How is a heterogeneous p-computer constructed?
In this, we use sMTJ-based p-bits to generate asynchronous and truly random clock sources to drive digital p-bits in the FPGA. The conductance of the sMTJ depends on the relative angle Θ between the free and the fixed layers, GMTJ ∝ [1+P2 cos(θ)], where P is the interfacial spin polarization. When the free layer is made out of a low barrier nanomagnet, θ becomes a random variable in the presence of thermal noise, causing conductance fluctuations between the parallel (P) and the antiparallel (AP).
The five sMTJs used in the research are created with a diameter of 50 nm and have a relaxation time of about 1-20 ms, with energy barriers of ≈14–17 kBT, imagining an attempt time of 1 ns. To turn these conductance fluctuations into voltages, now create a new p-bit circuit. This circuit compares the voltages of two branches that are fed into an operational amplifier and are controlled by two transistors. The primary difference of this circuit compared to the prior transistor/1MTJ design is in its ability to provide a larger stochastic window to tune the p-bit with more variation tolerance.

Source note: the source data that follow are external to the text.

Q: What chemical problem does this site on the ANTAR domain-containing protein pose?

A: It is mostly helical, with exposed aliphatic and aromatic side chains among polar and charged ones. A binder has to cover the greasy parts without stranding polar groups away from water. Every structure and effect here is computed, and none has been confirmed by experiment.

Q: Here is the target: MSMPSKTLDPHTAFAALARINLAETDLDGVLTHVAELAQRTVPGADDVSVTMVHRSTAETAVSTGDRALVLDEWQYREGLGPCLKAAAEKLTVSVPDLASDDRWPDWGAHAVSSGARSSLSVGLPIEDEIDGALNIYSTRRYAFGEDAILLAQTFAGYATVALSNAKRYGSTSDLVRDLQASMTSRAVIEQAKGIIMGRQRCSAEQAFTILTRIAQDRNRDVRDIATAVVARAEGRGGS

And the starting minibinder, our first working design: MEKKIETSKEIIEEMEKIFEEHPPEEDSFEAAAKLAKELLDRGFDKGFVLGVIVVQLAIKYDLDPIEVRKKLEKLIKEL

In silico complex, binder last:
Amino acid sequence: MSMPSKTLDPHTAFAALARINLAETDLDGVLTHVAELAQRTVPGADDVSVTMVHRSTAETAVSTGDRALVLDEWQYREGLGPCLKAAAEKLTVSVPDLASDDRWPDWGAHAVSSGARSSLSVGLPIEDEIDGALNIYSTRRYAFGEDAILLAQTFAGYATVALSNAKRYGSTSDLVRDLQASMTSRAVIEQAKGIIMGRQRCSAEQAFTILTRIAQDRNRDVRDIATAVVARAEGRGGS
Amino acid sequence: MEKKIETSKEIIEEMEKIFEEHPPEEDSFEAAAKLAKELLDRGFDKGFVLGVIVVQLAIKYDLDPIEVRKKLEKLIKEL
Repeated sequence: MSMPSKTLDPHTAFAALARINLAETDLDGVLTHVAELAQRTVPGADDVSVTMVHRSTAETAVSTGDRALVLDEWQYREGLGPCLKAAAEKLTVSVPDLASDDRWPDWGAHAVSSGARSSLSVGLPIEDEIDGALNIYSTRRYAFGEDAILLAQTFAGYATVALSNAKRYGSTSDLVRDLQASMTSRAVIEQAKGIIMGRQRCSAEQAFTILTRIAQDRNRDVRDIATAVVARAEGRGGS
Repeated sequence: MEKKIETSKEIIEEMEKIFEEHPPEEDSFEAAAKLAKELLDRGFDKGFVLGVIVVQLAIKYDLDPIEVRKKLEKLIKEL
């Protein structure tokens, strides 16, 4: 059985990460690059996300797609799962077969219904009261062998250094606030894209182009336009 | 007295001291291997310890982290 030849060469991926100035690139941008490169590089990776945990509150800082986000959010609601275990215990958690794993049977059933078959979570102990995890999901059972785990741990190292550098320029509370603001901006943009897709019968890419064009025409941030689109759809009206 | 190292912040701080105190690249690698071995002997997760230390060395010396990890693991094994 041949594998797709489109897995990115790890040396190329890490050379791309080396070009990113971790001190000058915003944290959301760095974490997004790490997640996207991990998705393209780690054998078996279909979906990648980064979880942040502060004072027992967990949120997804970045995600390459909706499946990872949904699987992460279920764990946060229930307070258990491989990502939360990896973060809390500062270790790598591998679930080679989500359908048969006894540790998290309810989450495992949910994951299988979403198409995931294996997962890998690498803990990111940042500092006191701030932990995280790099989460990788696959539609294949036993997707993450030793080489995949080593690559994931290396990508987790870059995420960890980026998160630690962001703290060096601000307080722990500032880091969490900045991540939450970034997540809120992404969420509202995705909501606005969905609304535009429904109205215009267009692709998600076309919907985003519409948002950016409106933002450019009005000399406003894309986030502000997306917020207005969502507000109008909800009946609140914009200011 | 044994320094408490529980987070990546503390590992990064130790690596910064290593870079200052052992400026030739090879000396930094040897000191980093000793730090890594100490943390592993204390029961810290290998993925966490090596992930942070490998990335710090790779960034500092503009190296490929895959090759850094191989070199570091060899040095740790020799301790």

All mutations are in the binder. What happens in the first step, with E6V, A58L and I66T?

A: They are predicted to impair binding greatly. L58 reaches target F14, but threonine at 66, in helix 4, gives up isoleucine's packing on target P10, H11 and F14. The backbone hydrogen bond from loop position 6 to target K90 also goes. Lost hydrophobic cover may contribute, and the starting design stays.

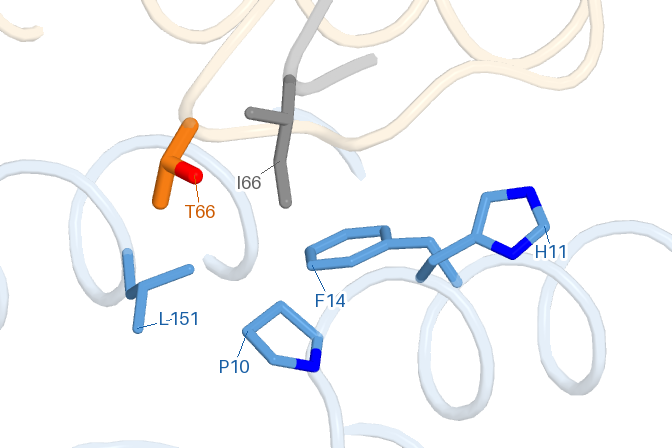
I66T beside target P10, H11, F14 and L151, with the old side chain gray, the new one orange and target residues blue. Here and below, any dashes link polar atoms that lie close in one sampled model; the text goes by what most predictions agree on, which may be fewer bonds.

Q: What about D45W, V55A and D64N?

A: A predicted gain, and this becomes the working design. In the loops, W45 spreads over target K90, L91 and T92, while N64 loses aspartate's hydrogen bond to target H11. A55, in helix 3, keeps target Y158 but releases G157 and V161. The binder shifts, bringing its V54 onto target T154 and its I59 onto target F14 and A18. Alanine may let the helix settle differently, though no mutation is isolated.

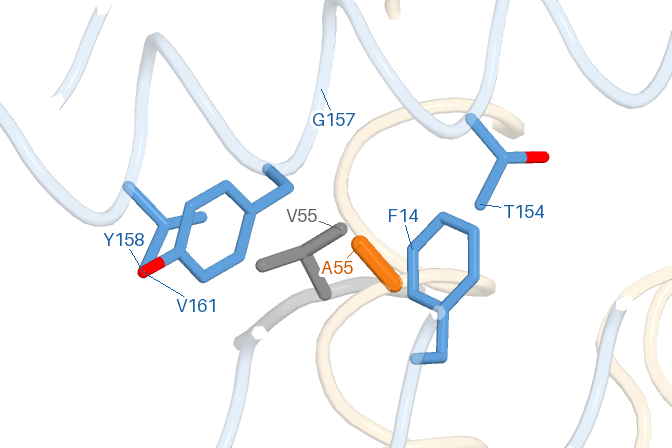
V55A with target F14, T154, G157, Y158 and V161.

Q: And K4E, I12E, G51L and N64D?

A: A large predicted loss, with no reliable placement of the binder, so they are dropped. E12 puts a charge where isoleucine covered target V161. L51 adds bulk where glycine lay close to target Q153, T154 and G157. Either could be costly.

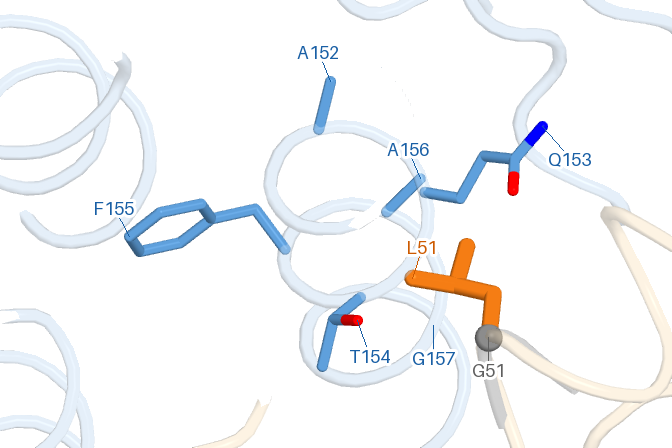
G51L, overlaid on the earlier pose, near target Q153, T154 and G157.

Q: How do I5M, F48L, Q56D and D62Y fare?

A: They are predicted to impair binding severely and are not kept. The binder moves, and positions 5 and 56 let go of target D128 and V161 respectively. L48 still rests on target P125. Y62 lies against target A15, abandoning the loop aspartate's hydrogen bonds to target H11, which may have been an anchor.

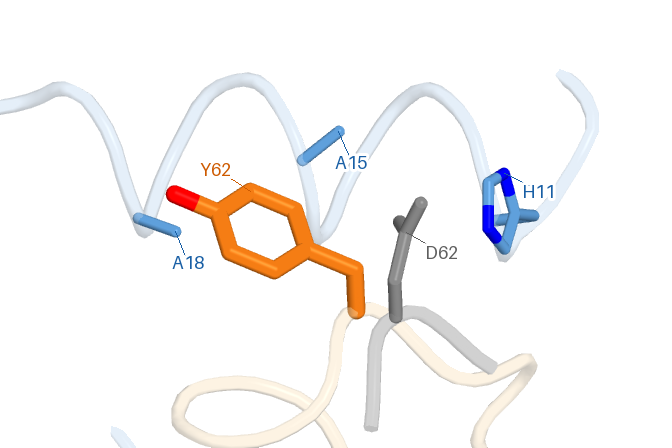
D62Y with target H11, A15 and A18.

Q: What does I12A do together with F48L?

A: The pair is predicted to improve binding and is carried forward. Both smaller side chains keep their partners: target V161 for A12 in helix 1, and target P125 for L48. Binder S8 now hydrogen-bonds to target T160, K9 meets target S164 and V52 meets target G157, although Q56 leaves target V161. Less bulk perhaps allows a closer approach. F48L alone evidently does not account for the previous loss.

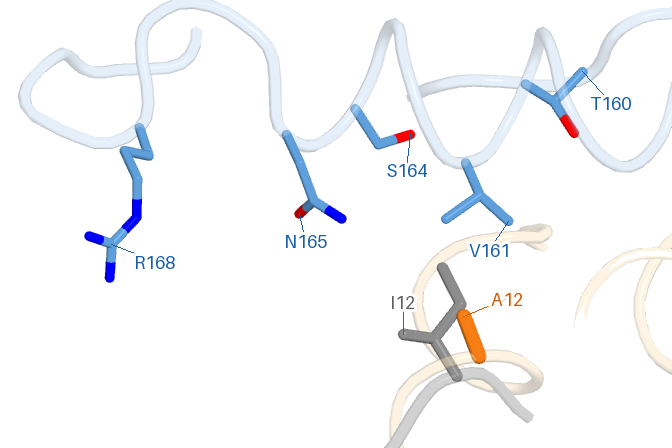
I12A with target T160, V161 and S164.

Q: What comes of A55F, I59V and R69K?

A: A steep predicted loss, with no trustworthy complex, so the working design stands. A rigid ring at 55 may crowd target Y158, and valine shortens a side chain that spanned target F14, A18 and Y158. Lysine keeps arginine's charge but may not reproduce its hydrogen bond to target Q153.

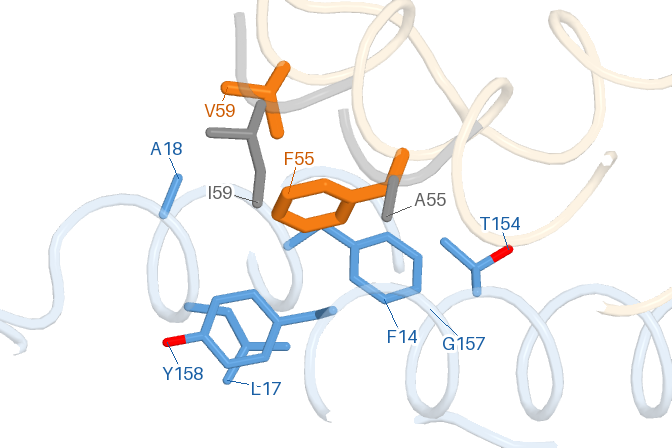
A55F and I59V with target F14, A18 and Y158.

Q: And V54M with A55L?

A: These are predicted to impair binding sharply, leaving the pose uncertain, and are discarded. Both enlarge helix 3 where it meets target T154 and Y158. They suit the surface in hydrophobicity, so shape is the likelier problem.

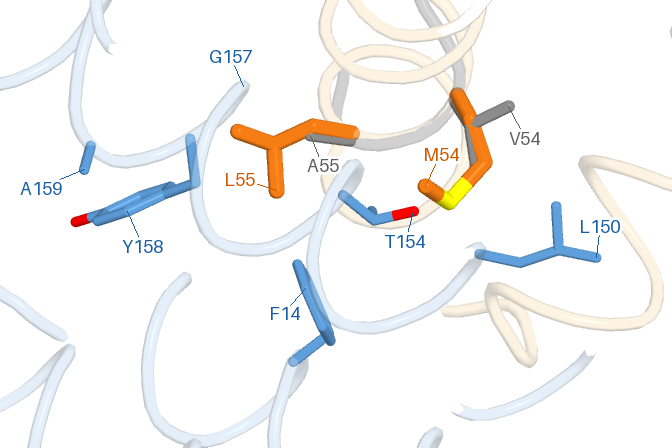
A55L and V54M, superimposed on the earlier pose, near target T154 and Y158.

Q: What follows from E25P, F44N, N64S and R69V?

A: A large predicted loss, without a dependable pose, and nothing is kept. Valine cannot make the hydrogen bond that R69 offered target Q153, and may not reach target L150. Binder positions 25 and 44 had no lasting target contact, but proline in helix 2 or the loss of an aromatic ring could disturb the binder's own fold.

The asynchronous clocks received from p-bits with 50/50 fluctuations are fed to the FPGA. Create a digital probabilistic computer with a p-bit that includes a digital comparator, a pseudorandom number generator (PRNG), and a lookup table (LUT) for the hyperbolic tangent function inside the FPGA.
The important link between analog p-bits and the digital FPGA is developed through the clock of the PRNG used in the FPGA, where a multitude of digital p-bits can be asynchronously driven by analog p-bits. The quality of the chosen PRNG depends on the injection of additional entropy through the clocks, which has a thoughtful influence on inference and learning tasks. The potential for modifying low-quality PRNGs using compact and scalable nanotechnologies, such as sMTJs, which can be integrated as a BEOL (back-end-of-line) process on top of the CMOS logic, holds important promise for future COMS + sMTJ architectures.
Results of the Construction of Heterogeneous p-computer
In the p-bit formulation, the probabilistic inference is generating samples from a particular distribution, which is the Gibbs-Boltzmann distribution for a given network. This is a computationally hard problem and is at the heart of many important applications involving Bayesian inference, training probabilistic models in machine learning, statistical physics and many others. Due to the broad applicability of probabilistic inference, improving key features of merit, such as probabilistic flips per second and energy-delay product for this task, is extremely important.